Non-alcoholic fatty liver disease (NAFLD) is characterized by a buildup of fat within the cells of the liver. Although having fat in the liver is normal, if there is an excessive amount, it can lead to liver scarring and cirrhosis.
Cirrhosis describes a process during which liver cells are gradually replaced by scar tissue, hindering the liver’s capacity to work effectively.
NAFLD is estimated to affect 20 to 30 percent of people in the Western world, and this level appears to be on the rise.
Although some of the risk factors are understood, it is not always clear why one person develops NAFLD while another, similar person, does not. Because of the rising prevalence of NAFLD, a great deal of research is currently under way that attempts to generate an understanding of the pathways behind the condition.
The latest research comes from a team headed up by Dr. Michael Thompson, Ph.D., a pediatric endocrinology fellow at Nationwide Children’s Hospital in Ohio. The results are presented today at the Experimental Biology 2017 meeting, held in Chicago, IL.
Using a mouse model, the research explores the effect, if any, of a maternal high-fat diet on the offspring’s liver health.
Dr. Thompson explains the reasons for his decision to embark on the current project: “Complications of obesity are a significant cost burden for the medical system, especially given the prevalence of obesity. Understanding how maternal exposures impact obesity-related disease such as non-alcoholic fatty liver disease will allow us to develop lower-cost preventative therapies to utilize up front rather than awaiting complications down the road.”
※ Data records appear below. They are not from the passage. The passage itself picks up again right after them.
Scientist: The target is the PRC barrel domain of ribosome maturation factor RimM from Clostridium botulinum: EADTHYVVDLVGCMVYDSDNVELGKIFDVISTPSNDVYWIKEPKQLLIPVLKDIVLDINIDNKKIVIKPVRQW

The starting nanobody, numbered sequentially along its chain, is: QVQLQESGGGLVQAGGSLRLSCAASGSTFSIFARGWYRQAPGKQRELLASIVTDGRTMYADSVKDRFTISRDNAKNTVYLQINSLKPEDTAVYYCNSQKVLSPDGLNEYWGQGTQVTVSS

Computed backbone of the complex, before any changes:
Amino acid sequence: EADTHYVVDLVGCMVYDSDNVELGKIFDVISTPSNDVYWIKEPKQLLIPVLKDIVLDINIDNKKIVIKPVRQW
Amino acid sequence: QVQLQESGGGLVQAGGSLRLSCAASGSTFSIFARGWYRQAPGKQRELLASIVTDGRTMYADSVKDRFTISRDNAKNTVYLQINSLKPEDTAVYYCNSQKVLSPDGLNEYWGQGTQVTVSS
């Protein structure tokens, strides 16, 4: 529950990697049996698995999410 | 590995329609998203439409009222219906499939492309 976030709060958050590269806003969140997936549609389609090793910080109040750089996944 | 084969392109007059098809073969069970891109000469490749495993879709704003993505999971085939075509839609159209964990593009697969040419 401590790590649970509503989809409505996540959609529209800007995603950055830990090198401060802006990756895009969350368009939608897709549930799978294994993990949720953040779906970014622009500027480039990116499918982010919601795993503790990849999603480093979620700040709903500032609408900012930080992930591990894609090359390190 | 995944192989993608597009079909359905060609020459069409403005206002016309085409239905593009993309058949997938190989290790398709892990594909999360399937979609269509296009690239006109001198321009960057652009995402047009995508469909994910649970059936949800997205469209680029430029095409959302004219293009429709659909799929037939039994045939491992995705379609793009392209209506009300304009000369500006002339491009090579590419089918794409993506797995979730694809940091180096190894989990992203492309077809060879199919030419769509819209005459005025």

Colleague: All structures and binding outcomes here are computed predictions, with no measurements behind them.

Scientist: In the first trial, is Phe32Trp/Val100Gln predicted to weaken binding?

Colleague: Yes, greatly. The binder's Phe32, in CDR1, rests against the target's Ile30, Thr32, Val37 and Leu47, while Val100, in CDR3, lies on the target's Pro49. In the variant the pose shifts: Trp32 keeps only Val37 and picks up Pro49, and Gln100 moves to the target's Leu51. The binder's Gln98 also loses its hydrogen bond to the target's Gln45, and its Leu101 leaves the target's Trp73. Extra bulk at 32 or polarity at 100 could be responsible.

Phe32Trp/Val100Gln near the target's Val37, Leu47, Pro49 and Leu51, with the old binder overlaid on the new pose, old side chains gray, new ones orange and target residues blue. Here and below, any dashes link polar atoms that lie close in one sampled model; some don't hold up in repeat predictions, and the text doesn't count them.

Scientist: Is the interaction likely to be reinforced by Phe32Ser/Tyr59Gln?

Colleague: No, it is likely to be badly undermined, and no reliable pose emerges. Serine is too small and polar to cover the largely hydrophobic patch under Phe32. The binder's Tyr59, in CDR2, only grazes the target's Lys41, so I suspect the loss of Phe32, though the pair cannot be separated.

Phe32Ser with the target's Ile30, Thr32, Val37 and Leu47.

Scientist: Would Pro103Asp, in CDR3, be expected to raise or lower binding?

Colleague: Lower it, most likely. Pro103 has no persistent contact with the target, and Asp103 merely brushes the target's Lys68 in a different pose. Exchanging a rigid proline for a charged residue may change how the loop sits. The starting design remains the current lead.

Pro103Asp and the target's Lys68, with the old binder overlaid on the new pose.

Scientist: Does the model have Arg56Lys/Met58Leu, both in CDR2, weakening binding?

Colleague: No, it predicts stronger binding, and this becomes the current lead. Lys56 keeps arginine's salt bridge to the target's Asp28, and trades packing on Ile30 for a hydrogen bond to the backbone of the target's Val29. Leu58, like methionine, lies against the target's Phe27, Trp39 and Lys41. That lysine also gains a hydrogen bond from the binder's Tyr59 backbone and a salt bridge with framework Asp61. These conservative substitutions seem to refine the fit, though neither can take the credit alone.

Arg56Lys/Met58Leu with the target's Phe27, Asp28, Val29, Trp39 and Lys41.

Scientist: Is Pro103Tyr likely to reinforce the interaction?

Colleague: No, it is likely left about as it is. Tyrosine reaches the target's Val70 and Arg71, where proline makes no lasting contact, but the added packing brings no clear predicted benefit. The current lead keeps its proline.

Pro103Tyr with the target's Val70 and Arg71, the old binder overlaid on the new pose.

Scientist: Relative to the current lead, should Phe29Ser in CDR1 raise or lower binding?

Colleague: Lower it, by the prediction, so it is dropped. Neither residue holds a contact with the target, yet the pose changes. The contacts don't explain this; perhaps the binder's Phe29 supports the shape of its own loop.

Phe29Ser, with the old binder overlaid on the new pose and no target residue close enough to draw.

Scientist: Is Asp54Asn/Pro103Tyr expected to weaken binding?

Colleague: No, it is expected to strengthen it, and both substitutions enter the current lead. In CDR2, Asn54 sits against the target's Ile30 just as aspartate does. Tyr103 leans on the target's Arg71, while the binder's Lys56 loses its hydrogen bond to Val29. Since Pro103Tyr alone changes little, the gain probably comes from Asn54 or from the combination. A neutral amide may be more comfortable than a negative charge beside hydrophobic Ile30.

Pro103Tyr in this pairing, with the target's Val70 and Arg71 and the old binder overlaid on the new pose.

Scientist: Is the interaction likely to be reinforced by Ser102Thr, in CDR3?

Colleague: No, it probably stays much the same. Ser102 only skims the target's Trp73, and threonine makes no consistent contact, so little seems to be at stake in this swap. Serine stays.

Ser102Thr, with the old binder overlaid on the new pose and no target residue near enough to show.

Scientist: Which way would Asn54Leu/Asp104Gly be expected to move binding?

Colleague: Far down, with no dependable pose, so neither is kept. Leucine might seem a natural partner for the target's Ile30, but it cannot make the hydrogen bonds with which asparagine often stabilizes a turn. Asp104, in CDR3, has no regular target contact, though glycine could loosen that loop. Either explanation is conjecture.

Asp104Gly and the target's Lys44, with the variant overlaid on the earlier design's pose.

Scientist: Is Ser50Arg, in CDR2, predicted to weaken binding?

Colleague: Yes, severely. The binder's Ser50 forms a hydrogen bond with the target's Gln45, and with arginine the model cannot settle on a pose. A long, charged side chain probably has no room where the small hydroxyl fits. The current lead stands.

Once the data had been analyzed, they found that exposure to a high-fat diet during development produced changes in the liver that persisted through to adulthood. These changes remained even if the offspring were fed a low-fat diet after birth.
If this effect is confirmed in humans, it would mean that someone of a healthy weight could still be at risk for NAFLD if their mother had been obese during pregnancy.
When the team looked further into the data, they found that levels of bile acid and the genes involved in its regulation were altered in the offspring of obese mothers. This suggests that the offspring might have cholestasis, a condition in which the normal flow of bile is interrupted.
“If human offspring from obese mothers have a similar risk for developing fibrosis as we see in mice, we may be able to predict who is going to develop more serious disease.
Knowing who is most at risk for more serious disease will guide us on which patients should be treated more aggressively. Furthermore, understanding the biological mechanisms involved in this increased risk could lead to preventative therapies.”
Dr. Michael Thompson
The results will need to be confirmed, but they open the door to a raft of new questions. Thompson and his team are now planning research to further investigate the risk of disease progression. Using the same mouse model, they are also designing studies that will examine preventative therapies able to be administered during pregnancy or shortly after birth.
Due to the rising rates of NAFLD, research in this vein is likely to continue at breakneck pace. Preventing or slowing this condition could have huge health benefits for the population at large.